• Exercise materials:
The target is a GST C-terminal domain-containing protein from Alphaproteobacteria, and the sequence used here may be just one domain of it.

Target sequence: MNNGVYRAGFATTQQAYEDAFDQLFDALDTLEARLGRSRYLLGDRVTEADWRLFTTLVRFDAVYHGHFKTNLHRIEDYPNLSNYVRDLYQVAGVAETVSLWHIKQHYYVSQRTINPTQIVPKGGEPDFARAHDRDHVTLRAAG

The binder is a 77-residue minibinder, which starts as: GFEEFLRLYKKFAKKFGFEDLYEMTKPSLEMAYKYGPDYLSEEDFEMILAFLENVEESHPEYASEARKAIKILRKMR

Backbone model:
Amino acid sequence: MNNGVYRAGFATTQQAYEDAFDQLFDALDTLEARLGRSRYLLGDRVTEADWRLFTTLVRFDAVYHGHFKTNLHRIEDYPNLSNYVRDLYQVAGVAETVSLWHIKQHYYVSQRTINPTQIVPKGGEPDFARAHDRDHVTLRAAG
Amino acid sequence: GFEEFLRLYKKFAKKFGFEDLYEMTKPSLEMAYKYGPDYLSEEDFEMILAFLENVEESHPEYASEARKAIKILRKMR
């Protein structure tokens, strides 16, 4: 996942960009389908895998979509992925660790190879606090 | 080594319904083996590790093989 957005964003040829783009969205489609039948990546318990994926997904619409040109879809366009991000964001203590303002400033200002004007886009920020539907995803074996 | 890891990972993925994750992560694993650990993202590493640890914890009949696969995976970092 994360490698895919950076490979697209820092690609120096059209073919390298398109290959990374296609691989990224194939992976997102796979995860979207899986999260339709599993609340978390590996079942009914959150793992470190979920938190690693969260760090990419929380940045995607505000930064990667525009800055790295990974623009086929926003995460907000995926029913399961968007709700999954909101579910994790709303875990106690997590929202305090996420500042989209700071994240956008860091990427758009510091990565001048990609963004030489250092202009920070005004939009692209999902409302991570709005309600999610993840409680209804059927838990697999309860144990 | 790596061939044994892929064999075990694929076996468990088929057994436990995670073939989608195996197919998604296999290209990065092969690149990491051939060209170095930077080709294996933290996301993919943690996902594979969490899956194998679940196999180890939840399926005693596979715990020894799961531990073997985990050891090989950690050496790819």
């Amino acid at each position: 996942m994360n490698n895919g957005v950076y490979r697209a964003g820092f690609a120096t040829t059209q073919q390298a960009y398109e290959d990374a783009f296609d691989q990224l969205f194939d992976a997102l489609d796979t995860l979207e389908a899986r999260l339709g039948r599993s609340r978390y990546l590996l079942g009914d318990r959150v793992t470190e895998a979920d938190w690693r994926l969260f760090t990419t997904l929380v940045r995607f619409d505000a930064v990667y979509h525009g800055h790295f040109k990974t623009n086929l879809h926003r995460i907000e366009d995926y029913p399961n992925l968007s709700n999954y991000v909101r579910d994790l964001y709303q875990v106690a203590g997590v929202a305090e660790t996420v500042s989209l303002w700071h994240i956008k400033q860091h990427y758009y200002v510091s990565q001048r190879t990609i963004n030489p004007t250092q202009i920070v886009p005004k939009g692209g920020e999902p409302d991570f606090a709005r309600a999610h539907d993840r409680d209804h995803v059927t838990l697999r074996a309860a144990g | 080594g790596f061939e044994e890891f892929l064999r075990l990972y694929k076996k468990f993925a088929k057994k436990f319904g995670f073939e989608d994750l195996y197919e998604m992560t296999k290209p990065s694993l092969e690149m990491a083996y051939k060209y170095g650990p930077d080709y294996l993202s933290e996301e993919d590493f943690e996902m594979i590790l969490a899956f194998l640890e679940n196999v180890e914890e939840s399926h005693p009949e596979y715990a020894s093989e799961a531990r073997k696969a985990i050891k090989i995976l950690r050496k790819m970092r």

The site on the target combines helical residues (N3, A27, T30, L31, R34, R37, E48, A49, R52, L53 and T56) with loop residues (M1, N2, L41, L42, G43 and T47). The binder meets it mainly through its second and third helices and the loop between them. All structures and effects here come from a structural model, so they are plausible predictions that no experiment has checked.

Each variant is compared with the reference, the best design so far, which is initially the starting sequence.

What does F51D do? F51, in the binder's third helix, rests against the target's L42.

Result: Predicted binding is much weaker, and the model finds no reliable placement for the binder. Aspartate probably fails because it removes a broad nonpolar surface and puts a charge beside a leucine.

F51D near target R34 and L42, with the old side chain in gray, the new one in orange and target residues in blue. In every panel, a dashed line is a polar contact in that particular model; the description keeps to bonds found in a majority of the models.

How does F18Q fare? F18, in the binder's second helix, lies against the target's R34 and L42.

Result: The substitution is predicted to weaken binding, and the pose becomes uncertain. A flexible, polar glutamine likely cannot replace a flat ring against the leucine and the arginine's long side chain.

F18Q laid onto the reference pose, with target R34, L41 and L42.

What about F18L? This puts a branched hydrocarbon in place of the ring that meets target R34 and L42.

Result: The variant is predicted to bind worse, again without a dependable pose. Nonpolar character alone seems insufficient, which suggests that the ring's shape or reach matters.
* * *
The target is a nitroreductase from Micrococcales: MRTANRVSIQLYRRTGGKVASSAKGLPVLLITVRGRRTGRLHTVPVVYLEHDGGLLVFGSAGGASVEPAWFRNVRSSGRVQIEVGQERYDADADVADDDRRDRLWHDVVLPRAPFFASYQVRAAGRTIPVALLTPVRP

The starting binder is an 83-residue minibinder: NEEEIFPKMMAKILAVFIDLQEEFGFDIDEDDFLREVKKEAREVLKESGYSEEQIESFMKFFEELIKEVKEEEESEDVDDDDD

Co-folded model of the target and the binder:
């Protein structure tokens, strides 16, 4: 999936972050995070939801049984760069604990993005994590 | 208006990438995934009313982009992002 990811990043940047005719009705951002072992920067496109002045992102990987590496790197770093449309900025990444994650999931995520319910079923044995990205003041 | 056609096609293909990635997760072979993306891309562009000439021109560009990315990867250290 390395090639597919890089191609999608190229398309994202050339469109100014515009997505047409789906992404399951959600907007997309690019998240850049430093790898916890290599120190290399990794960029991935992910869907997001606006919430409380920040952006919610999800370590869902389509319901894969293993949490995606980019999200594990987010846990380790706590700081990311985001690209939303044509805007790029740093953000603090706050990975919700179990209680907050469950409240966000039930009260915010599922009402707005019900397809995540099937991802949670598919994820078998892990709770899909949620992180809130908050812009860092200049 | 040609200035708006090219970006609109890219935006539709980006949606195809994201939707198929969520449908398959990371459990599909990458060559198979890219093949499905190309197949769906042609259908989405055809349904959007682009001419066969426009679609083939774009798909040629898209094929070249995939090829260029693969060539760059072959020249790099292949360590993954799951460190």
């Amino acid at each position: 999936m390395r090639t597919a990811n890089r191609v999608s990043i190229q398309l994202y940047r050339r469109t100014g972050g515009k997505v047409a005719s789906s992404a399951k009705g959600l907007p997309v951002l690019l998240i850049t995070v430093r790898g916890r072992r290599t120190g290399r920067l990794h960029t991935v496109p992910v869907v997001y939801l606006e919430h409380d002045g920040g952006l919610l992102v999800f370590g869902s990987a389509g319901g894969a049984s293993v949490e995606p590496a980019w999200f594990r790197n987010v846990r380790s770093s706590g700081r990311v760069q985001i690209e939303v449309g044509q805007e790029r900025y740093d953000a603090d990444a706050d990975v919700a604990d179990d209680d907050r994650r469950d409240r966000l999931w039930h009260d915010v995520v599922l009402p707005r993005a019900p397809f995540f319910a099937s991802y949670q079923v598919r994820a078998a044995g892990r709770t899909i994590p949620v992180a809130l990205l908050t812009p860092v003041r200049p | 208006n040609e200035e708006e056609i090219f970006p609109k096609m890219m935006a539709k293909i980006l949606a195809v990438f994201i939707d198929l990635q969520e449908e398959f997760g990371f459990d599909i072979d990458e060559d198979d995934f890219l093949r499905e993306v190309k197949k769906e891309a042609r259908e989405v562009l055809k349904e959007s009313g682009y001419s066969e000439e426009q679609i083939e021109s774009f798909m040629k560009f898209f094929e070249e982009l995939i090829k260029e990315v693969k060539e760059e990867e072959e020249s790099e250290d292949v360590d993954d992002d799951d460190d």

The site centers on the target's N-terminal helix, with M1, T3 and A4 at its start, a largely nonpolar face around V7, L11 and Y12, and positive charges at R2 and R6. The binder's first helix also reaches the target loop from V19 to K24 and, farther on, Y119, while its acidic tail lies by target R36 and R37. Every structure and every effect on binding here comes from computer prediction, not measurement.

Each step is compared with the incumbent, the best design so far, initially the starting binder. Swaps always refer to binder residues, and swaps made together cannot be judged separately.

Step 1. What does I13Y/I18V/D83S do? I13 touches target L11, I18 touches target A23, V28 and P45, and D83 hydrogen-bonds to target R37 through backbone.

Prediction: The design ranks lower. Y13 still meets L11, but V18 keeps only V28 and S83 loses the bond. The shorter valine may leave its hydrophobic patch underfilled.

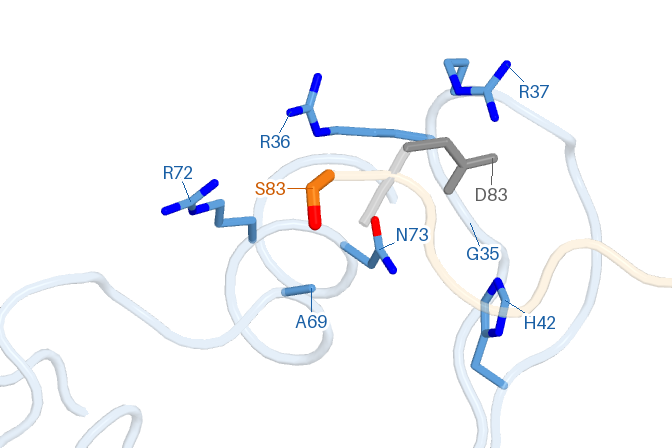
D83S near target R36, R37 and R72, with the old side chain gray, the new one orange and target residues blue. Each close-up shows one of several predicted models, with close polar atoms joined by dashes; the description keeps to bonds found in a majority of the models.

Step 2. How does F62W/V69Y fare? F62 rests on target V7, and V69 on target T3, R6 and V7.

• The task: Reproduce exactly, and only, the part of the listing above that begins at the line with "What about F18L?" and goes on through the line with "Result: The variant".

• Finished task:
What about F18L? This puts a branched hydrocarbon in place of the ring that meets target R34 and L42.

Result: The variant is predicted to bind worse, again without a dependable pose. Nonpolar character alone seems insufficient, which suggests that the ring's shape or reach matters.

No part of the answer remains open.